Most damaging, Lomax said, is how the report itself leaves room for error, in that topography and meteorology each determine how a person is exposed to the toxic compounds; people living near a well may in fact not be at greater risk after all.

The School's report, did find that natural gas wells emit carcinogenic compounds like benzene, and the American Lung Association said Monday that VOCs were linked to levels of ozone in Wyoming typically expected in large metropolitan areas.

Garfield County health official Jim Rada said air quality falls within EPA standards and that nothing so far suggests the local population is at an increased risk of cancer.

Hydraulic fracturing has been under considerable scrutiny in recent years because it helped fuel an energy bonanza in certain parts of the Rockies, Texas, and the East, including Ohio and parts of Virginia.
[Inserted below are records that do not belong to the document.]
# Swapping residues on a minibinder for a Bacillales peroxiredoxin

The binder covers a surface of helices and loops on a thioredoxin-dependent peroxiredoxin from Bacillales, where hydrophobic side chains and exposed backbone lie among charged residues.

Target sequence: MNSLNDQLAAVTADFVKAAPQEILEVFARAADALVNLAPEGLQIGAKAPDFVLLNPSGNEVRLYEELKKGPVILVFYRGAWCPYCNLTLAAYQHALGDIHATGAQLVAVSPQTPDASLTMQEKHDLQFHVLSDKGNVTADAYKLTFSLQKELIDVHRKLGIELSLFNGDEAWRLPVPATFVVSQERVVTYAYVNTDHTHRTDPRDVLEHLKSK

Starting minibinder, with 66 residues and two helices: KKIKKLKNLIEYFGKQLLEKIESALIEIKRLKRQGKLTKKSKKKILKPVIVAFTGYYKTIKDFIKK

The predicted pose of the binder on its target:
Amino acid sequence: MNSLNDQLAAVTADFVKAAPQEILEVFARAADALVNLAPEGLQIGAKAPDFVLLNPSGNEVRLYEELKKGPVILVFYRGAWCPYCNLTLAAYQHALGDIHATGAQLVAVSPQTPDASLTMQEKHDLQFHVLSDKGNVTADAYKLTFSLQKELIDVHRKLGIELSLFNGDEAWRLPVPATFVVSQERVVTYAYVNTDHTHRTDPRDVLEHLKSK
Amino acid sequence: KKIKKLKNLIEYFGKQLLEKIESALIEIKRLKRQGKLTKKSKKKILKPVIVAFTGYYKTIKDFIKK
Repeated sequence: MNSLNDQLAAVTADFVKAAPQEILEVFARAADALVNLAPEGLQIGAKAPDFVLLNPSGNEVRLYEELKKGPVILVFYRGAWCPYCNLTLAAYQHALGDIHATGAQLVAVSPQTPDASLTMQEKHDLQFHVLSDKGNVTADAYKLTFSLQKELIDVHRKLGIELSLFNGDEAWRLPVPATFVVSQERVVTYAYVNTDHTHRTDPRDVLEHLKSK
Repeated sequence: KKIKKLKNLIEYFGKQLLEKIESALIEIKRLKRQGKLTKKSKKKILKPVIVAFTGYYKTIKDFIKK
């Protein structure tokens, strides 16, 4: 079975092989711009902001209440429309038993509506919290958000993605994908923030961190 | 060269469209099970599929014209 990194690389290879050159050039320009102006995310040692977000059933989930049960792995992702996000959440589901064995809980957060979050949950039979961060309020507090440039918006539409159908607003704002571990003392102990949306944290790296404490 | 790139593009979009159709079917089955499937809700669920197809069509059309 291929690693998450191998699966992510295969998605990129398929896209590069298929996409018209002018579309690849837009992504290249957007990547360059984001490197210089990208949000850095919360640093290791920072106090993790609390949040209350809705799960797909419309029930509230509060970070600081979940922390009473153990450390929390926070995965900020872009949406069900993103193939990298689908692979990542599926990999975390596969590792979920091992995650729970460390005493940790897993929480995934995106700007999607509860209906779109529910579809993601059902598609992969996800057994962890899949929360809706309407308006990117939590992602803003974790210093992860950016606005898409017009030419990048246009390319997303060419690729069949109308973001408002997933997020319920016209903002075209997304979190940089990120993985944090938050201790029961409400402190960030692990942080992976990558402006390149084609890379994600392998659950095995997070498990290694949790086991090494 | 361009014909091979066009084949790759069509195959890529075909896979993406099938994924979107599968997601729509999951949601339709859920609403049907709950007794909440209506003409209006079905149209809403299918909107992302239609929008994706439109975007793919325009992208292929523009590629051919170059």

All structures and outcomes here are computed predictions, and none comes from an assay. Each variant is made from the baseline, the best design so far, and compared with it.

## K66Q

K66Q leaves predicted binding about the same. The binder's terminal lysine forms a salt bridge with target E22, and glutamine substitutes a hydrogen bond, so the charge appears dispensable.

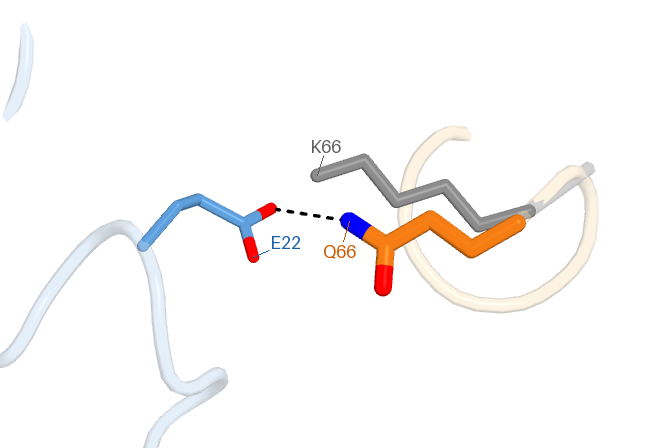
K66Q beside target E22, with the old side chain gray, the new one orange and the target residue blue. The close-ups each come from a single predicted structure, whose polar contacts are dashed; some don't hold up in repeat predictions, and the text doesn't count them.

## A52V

The EPA's reviewing water quality tests in Pavillion, Wy., and Dimock, Pa., where local residents are convinced the drilling technique by Encana Corp.(NYSE: ECA) and Cabot Oil & Gas (NYSE: COG) contaminated groundwater supplies.

The EPA is also conducting its own study to determine if the drilling practice is safe for ground water.

These data show that it is important to include air pollution in the national dialogue on unconventional Natural Gas Development that, to date, has largely focused on water exposures to hydraulic fracturing chemicals, the report said.